Maybe not. The shot had not been directed his way.

There were more shots. Someone was fighting in there. Mouse? It looked like a baby battle, a duel, two men moving between shots. One was armed with a stunner only.

"Nick, hold on here. I'll check it out." Moyshe trotted toward Jellyroll.

The action seemed to be among the fountains beyond the statue. BenRabi pushed through the trees. He tried to spot the duelists, but they had stopped shooting. Was it over? He slipped toward the statue. Jellyroll would make a good, high observation point.

The firing broke out again. The stunner seemed to be among the far trees. The lasegun was among the fountains. The lasegunner, illuminated by the fountain lights, was moving very carefully.

Moyshe climbed three meters up Jellyroll's pedestal, slithered into a prone position between the old bandit's feet. It did make a nice vantage point, but would be hell to get away from fast.

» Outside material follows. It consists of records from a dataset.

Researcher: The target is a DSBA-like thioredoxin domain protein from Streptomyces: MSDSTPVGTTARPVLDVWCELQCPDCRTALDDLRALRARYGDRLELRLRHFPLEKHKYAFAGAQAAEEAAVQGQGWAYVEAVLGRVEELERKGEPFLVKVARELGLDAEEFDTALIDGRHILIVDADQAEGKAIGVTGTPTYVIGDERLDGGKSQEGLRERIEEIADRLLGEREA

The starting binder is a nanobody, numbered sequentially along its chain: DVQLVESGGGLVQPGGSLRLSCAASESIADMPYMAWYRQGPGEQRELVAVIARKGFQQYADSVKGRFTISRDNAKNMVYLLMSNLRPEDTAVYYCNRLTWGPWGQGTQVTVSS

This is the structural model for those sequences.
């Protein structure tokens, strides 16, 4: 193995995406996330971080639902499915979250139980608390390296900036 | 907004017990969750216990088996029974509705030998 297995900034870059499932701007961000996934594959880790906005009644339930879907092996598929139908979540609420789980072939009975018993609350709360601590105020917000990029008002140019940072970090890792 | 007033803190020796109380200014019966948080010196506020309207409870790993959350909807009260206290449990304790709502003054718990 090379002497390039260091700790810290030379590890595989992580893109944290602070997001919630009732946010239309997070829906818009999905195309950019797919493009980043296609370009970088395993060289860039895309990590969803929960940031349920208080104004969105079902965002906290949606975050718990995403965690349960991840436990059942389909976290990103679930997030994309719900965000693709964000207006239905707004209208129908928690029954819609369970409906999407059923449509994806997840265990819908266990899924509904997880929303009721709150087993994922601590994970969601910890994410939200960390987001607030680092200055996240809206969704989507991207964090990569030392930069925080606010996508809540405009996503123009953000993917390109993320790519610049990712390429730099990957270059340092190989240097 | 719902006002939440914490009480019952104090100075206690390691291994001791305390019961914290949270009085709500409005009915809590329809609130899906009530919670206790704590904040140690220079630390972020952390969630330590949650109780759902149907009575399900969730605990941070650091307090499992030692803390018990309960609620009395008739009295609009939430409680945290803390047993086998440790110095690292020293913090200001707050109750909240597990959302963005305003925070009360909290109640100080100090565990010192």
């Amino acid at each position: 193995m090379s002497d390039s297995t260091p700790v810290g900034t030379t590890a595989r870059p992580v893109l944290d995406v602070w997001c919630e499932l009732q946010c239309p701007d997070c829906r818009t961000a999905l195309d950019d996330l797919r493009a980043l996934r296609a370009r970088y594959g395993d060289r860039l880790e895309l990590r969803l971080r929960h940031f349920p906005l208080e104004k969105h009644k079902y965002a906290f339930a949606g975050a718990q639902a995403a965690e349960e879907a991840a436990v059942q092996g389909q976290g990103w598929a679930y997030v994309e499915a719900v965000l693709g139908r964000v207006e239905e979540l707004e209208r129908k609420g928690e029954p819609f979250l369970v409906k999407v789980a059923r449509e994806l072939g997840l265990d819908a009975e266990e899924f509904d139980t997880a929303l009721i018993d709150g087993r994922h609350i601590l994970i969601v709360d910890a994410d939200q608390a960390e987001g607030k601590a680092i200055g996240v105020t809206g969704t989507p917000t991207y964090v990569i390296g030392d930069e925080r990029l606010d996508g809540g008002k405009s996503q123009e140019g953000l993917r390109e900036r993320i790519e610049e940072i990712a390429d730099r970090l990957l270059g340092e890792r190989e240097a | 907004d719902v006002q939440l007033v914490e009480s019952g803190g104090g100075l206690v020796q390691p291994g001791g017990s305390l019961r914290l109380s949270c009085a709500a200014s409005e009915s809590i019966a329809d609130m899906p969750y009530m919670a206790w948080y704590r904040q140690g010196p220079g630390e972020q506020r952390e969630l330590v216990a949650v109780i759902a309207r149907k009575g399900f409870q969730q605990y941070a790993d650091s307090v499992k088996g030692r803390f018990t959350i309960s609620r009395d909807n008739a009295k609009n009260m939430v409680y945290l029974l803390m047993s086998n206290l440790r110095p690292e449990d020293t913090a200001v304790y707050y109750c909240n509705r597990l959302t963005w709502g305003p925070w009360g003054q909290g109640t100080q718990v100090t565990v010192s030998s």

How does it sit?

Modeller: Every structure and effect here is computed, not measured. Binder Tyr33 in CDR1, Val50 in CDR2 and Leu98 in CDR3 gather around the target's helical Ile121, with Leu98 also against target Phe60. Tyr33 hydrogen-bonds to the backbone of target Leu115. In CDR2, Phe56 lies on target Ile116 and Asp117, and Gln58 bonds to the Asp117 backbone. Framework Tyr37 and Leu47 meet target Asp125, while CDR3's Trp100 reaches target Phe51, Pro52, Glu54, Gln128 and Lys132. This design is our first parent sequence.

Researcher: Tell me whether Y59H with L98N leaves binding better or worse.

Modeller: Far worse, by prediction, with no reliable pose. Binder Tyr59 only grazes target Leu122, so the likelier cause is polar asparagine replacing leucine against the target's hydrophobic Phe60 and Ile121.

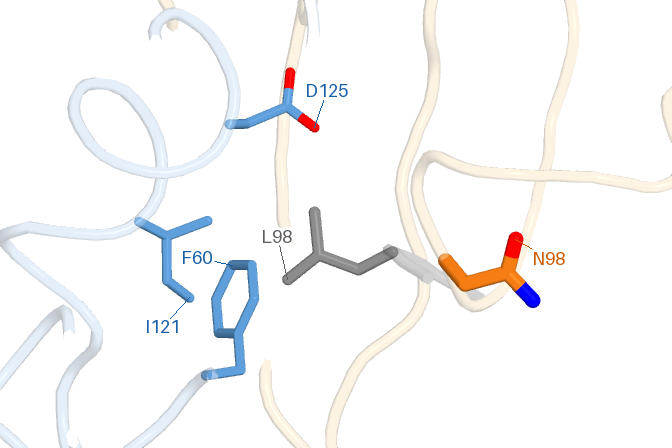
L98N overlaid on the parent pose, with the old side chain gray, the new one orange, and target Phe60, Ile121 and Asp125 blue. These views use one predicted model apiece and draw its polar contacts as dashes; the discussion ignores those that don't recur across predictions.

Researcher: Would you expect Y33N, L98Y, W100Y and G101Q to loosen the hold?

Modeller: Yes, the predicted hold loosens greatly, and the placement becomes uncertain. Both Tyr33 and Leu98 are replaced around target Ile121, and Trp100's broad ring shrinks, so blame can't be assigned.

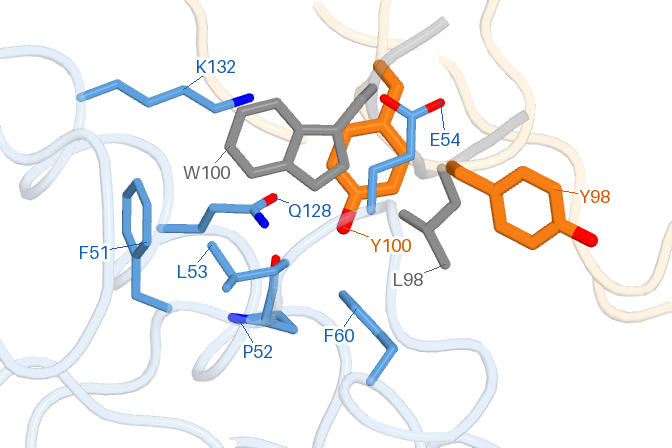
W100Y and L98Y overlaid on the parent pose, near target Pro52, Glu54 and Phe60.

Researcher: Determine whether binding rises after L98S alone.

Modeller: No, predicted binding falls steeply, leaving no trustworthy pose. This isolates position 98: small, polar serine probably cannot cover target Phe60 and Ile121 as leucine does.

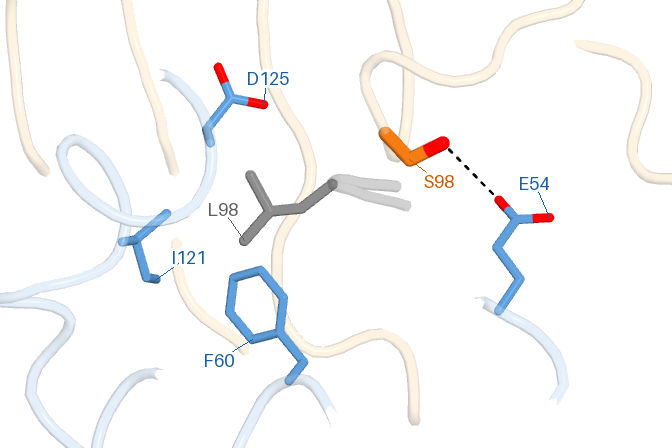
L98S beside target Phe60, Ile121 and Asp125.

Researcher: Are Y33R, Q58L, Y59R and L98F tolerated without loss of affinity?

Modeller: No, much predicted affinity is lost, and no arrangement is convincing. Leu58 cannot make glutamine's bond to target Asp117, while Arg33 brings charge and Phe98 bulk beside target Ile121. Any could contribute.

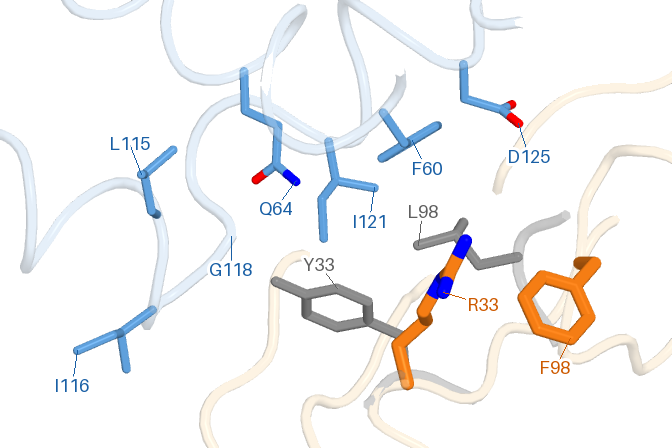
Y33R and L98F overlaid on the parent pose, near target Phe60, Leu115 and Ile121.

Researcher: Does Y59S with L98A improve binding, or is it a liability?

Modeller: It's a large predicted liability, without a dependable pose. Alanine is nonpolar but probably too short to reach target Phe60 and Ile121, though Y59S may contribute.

He edged forward, trying to spot the duelists.

Though the farther man was in darkness, Moyshe found him first. The nearer remained veiled by the flying jewelry flung up against the ever-shifting colors of the fountain lights. The water susurrated hypnotically as it tumbled back into the pools.

A lasebolt crackled through the branches of a pine. The gentle breeze brought smoky resin scents redolent of evergreen forests. The farther duelist snapped a shot in reply. His face was visible for an instant.

Mouse.

No doubt about it this time.

Storm clutched his left arm as he dodged to a new position. What the hell? benRabi thought. What's the fool doing out here with nothing but a stunner?

Mouse's opponent shifted position.

"Ha!" benRabi gasped. "It is her."

The Sangaree woman had had cosmetic surgery, but her catlike, sensuous movements remained unchanged. She just could not hide that deadly animal grace.

He tried to draw a bead on her. "Welcome back, sweetheart," he murmured. He was not at all surprised to see her. This was another passage in her death-dance with Mouse and himself.

She did not know another dancer was about to cut in. He grinned. A fragment of an old personality returned. He became the hard half of Gundaker Niven again.

"Ha!" She was hurt too. Her left side sported a wet, hasty bandage. Mouse had gotten close once, but had missed his kill. Surprising. That was not like him.

It said something about how good the woman was.

BenRabi got a good bead. He had no trouble shooting. The woman yowled, jumped like a broken-backed cat, collapsed on the colored concrete. Her muscles jerked spastically, then she slowly stiffened into the almost-death typical of a solid stunner shot to the head.

Moyshe looked down at his weapon. "Good shooting, cowboy. Mouse!" He shouted to make himself heard over the fountains. "She's out."